Pressemitteilung 17/2006 vom 25.05.2006

Geplanter Verkauf der Osthannoverschen Eisenbahn AG

Auch Sorge um Nahverkehrs-Wettbewerb in Niedersachsen

Hannover/ Celle. Der Verkehrsclub Deutschland e.V. (VCD) betrachtet den geplanten Verkauf der Landesanteile an der Osthannoverschen Eisenbahn (OHE) AG mit großer Sorge. Vor allem das derzeit nicht im Personenverkehr bediente 320 Kilometer lange Schienennetz ist bei einem Verkauf an einen privaten Anbieter in der Substanz ernsthaft gefährdet, befürchtet der VCD.
 

„Es kann nicht sein, dass das Land nach und nach öffentliches Tafelsilber in die Privatwirtschaft abgibt und keine Sorge für die Bahn-Infrastruktur in Niedersachsen trägt!“, erklärt VCD-Landesvorsitzender Michael Frömming. Private Investoren würden sich statt für die OHE-Infrastruktur sicher weitaus interessierter an den Anteilen der erfolgreichen ‚metronom’ Eisenbahn GmbH zeigen, die anteilig zur OHE gehört. „Wir fordern die Landesregierung auf, die Auswirkungen eines möglichen OHE-Verkaufs auf den Wettbewerb der Schienennahverkehrsdienstleister in Niedersachsen sorgfältig zu berücksichtigen,“ so Frömming.

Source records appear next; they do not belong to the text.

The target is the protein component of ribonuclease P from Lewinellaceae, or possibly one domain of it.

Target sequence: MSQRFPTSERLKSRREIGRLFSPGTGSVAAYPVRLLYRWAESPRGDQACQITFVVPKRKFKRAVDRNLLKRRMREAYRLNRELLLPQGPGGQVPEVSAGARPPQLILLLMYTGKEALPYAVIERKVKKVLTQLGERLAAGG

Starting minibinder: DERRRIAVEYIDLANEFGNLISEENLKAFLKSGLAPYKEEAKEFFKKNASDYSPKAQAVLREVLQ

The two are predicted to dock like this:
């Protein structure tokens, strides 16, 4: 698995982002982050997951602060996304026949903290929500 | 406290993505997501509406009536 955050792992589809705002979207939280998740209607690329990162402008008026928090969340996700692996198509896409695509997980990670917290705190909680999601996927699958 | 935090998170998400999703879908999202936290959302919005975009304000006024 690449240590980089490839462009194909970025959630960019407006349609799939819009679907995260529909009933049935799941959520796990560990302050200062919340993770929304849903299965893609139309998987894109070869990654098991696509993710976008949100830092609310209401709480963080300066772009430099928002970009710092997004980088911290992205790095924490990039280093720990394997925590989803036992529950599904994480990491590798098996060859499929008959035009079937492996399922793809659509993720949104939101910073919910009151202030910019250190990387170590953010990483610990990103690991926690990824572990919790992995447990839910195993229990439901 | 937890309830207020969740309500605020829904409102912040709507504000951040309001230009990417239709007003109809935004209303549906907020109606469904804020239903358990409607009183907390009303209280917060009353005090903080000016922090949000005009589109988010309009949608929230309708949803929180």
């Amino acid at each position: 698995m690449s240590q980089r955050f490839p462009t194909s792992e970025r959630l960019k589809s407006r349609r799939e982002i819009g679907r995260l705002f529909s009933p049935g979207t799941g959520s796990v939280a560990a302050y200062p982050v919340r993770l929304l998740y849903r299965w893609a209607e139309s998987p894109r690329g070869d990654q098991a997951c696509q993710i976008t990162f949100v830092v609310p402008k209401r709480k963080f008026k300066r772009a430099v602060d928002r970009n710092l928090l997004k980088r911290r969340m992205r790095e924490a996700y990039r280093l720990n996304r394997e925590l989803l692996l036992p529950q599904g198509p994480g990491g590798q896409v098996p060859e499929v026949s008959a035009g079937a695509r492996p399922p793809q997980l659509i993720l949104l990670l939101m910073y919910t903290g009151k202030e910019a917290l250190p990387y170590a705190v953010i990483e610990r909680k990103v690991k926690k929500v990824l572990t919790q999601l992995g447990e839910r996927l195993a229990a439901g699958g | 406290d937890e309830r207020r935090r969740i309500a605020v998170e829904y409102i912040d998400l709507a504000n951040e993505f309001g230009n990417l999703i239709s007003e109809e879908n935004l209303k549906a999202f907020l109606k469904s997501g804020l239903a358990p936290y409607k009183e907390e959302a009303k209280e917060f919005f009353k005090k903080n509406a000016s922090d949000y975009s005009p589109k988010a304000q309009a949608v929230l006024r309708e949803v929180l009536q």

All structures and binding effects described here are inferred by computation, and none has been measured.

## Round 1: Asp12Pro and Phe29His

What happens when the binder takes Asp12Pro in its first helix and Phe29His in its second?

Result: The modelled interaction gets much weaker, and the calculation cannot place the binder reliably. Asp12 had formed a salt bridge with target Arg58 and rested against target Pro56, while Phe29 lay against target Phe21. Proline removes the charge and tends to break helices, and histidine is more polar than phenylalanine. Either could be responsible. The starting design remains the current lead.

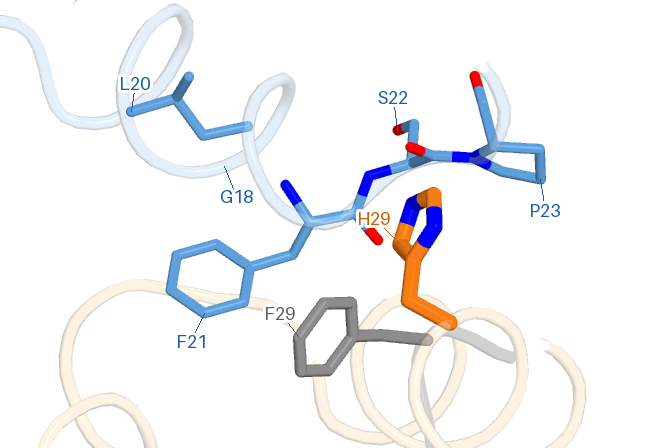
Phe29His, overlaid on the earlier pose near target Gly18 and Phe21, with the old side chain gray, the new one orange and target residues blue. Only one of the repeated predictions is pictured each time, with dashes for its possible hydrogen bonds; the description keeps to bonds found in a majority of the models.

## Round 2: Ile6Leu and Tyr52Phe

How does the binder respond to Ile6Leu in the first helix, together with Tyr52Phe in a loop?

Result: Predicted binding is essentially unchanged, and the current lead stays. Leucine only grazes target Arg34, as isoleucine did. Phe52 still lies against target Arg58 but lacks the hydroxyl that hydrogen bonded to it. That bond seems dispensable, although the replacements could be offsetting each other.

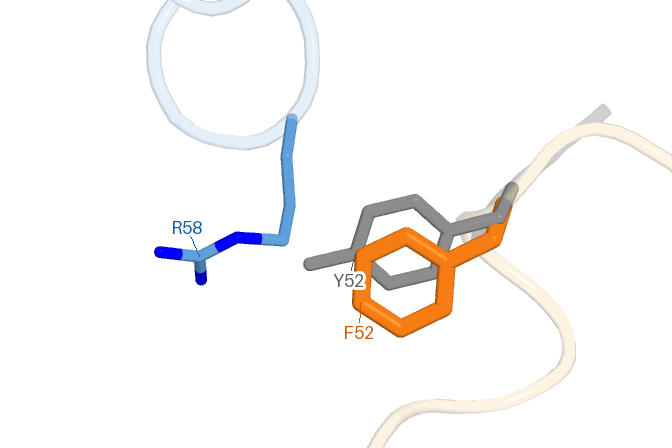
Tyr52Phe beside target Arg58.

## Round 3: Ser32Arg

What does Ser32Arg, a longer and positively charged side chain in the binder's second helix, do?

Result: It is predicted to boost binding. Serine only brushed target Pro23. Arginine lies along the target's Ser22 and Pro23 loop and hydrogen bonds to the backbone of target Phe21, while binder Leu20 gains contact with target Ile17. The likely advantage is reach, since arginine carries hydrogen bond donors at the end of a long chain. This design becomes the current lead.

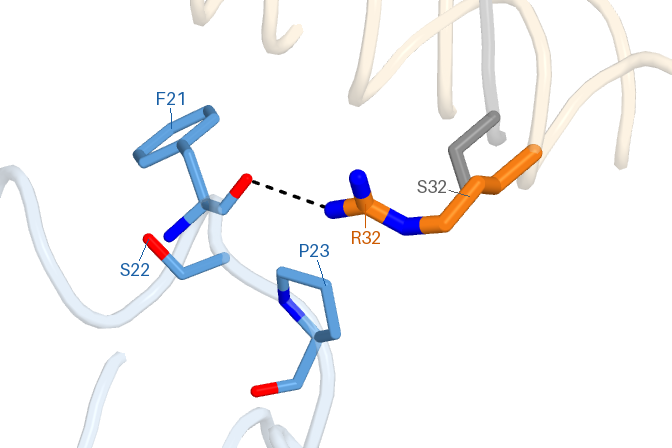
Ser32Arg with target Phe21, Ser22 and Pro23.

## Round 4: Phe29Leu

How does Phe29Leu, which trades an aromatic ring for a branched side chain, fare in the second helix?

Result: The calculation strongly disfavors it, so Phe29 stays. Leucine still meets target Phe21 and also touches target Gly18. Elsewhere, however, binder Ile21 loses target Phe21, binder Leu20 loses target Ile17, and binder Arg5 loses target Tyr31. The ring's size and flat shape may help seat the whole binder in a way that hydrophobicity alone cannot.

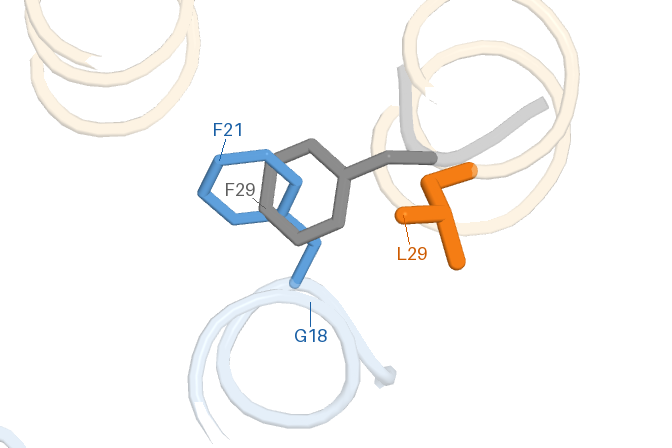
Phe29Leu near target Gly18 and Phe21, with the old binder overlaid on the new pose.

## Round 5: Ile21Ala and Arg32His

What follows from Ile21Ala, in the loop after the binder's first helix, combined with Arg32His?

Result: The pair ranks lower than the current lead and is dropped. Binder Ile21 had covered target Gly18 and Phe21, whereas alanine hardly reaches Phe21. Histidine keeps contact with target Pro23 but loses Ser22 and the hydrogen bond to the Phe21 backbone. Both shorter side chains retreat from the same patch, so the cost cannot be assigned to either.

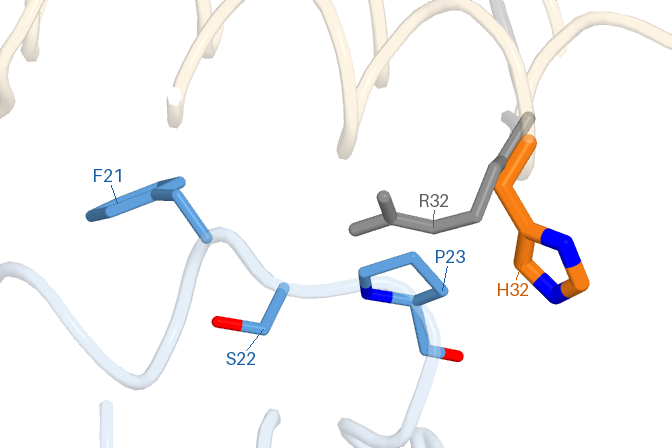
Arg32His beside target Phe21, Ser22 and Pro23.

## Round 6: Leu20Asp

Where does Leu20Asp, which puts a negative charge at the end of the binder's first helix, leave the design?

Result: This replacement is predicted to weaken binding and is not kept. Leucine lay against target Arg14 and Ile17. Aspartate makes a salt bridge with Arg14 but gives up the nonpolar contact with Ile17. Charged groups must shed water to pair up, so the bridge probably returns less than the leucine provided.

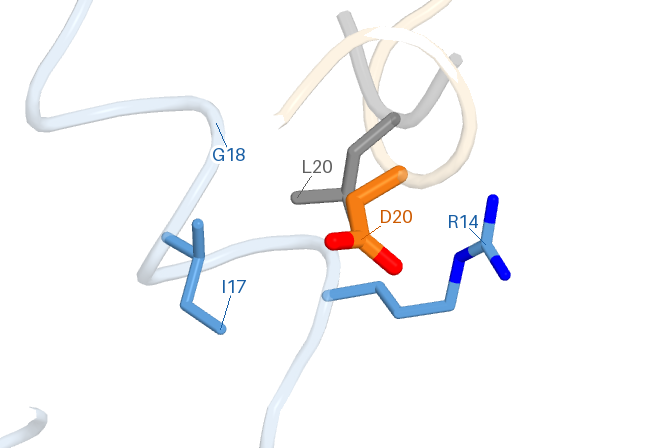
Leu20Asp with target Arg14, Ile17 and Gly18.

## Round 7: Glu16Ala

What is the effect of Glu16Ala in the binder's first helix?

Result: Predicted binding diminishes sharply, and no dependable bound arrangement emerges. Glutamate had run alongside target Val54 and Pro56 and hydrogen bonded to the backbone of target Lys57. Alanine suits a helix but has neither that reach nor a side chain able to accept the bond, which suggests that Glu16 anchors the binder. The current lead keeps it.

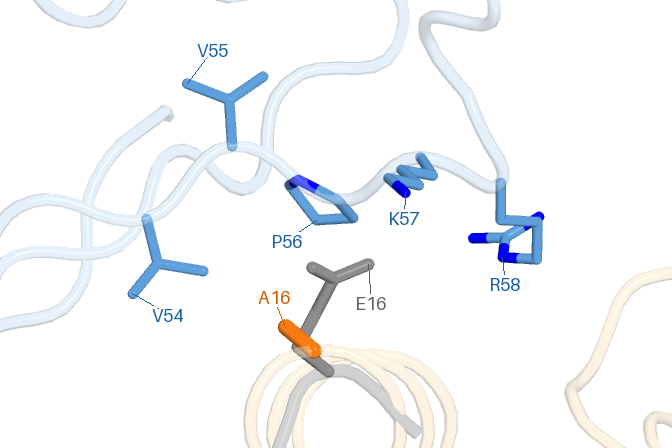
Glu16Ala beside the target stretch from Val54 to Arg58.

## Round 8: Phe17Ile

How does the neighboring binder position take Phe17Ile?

Zwar hat die CDU/FDP mit ihrer Mehrheit unlängst im Wirtschaftsausschuss ein Plädoyer für den Erhalt der OHE-Infrastruktur und den Wettbewerb im Nahverkehr abgegeben. Diese Aussagen seien aber nach Auffassung des VCD derart „weich“ formuliert, dass bei einem Verkauf der OHE-Anteile eher zu befürchten steht, dass das Land kurzfristigen Gewinnerlösen den Vorrang vor langfristig wichtigen Entwicklungen im Eisenbahngeschäft einräumt.